Report each line of the entries below that has the word "sequence" in it.

• **Record set**:
- Opening Delimiter -
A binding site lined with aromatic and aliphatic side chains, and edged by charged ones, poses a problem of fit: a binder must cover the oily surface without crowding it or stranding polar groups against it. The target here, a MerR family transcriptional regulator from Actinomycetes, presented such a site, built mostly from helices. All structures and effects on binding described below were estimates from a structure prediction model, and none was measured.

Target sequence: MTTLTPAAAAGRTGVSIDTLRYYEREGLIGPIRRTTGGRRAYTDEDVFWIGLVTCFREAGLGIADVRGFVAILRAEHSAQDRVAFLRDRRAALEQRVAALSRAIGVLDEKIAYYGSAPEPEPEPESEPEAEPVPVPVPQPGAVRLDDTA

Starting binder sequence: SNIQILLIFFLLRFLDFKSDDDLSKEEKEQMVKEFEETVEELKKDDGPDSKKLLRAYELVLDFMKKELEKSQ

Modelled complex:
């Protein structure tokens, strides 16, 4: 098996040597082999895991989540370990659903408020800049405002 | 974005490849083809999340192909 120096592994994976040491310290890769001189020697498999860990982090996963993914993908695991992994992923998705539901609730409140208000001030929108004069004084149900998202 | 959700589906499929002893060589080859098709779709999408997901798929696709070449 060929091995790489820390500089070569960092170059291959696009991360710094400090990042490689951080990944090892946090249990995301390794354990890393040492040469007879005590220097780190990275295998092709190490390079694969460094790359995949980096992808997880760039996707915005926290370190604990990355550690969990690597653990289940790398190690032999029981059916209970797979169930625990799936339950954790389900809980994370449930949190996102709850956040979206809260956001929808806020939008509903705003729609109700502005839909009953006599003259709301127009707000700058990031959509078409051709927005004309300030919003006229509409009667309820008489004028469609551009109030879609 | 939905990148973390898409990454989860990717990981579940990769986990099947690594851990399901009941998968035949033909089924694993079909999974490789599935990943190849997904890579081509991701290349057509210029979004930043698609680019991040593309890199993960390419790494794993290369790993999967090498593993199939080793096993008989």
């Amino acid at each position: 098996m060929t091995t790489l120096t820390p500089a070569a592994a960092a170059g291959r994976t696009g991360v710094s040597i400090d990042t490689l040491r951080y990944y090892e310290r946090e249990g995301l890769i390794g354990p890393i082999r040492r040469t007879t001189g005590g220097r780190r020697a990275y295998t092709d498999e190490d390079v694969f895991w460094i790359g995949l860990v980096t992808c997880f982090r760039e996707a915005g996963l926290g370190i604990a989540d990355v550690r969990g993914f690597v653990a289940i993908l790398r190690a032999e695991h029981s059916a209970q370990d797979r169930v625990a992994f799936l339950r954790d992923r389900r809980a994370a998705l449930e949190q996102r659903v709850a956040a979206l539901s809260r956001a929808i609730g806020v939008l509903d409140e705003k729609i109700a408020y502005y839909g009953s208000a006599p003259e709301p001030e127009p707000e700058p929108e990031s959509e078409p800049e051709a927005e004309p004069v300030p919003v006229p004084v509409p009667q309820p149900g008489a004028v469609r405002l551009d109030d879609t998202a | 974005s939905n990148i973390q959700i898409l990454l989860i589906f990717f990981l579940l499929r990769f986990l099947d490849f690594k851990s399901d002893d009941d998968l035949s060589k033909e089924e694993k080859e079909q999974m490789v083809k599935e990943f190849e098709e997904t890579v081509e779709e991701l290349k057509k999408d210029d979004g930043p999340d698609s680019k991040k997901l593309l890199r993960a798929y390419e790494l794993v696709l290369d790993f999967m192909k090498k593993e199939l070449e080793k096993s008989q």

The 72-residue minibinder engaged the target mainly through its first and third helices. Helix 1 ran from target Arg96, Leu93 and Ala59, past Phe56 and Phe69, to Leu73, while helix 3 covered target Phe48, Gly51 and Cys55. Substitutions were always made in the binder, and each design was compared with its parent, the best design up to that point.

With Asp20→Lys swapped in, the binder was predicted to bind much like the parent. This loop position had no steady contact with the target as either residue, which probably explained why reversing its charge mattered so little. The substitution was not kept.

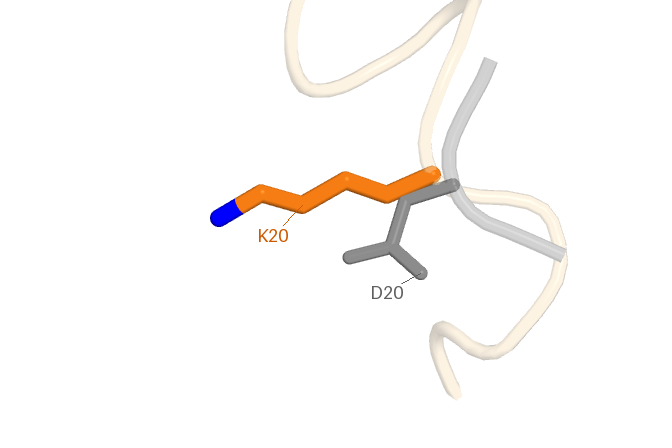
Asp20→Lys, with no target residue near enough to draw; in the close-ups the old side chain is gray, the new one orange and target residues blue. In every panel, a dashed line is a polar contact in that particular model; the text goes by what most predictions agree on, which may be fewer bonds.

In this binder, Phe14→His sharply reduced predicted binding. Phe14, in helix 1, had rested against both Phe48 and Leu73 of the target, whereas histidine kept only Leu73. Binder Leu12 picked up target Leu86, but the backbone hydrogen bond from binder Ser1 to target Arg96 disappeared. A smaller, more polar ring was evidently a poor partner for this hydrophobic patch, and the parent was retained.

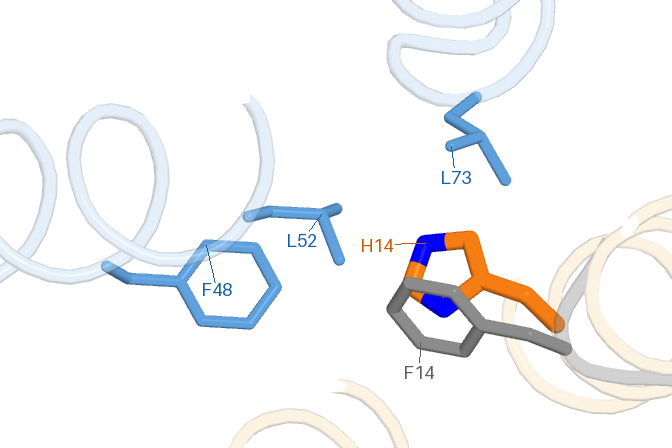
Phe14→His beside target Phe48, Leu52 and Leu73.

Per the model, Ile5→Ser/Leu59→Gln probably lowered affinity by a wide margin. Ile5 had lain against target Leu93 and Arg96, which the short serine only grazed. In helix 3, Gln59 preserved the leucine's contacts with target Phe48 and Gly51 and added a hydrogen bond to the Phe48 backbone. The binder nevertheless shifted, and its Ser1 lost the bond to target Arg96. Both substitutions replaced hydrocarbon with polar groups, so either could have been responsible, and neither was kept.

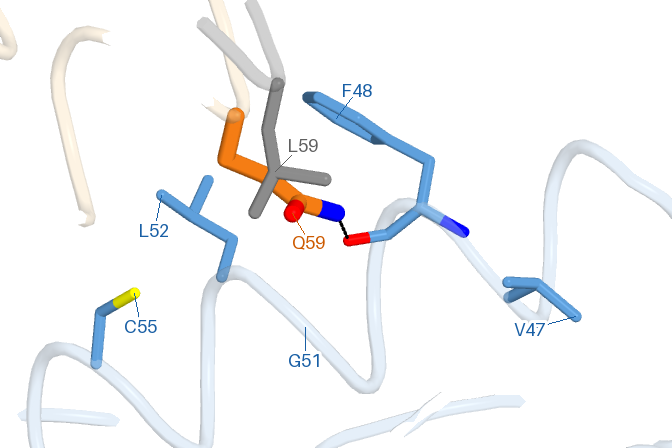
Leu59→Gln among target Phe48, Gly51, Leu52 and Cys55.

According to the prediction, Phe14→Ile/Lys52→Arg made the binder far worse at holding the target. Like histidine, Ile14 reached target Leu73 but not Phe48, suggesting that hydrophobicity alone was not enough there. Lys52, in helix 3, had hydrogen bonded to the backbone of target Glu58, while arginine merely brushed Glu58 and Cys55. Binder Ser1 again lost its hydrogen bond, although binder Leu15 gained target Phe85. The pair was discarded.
- Closing Delimiter -
• **Solution for this problem**:
Target sequence: MTTLTPAAAAGRTGVSIDTLRYYEREGLIGPIRRTTGGRRAYTDEDVFWIGLVTCFREAGLGIADVRGFVAILRAEHSAQDRVAFLRDRRAALEQRVAALSRAIGVLDEKIAYYGSAPEPEPEPESEPEAEPVPVPVPQPGAVRLDDTA
Starting binder sequence: SNIQILLIFFLLRFLDFKSDDDLSKEEKEQMVKEFEETVEELKKDDGPDSKKLLRAYELVLDFMKKELEKSQ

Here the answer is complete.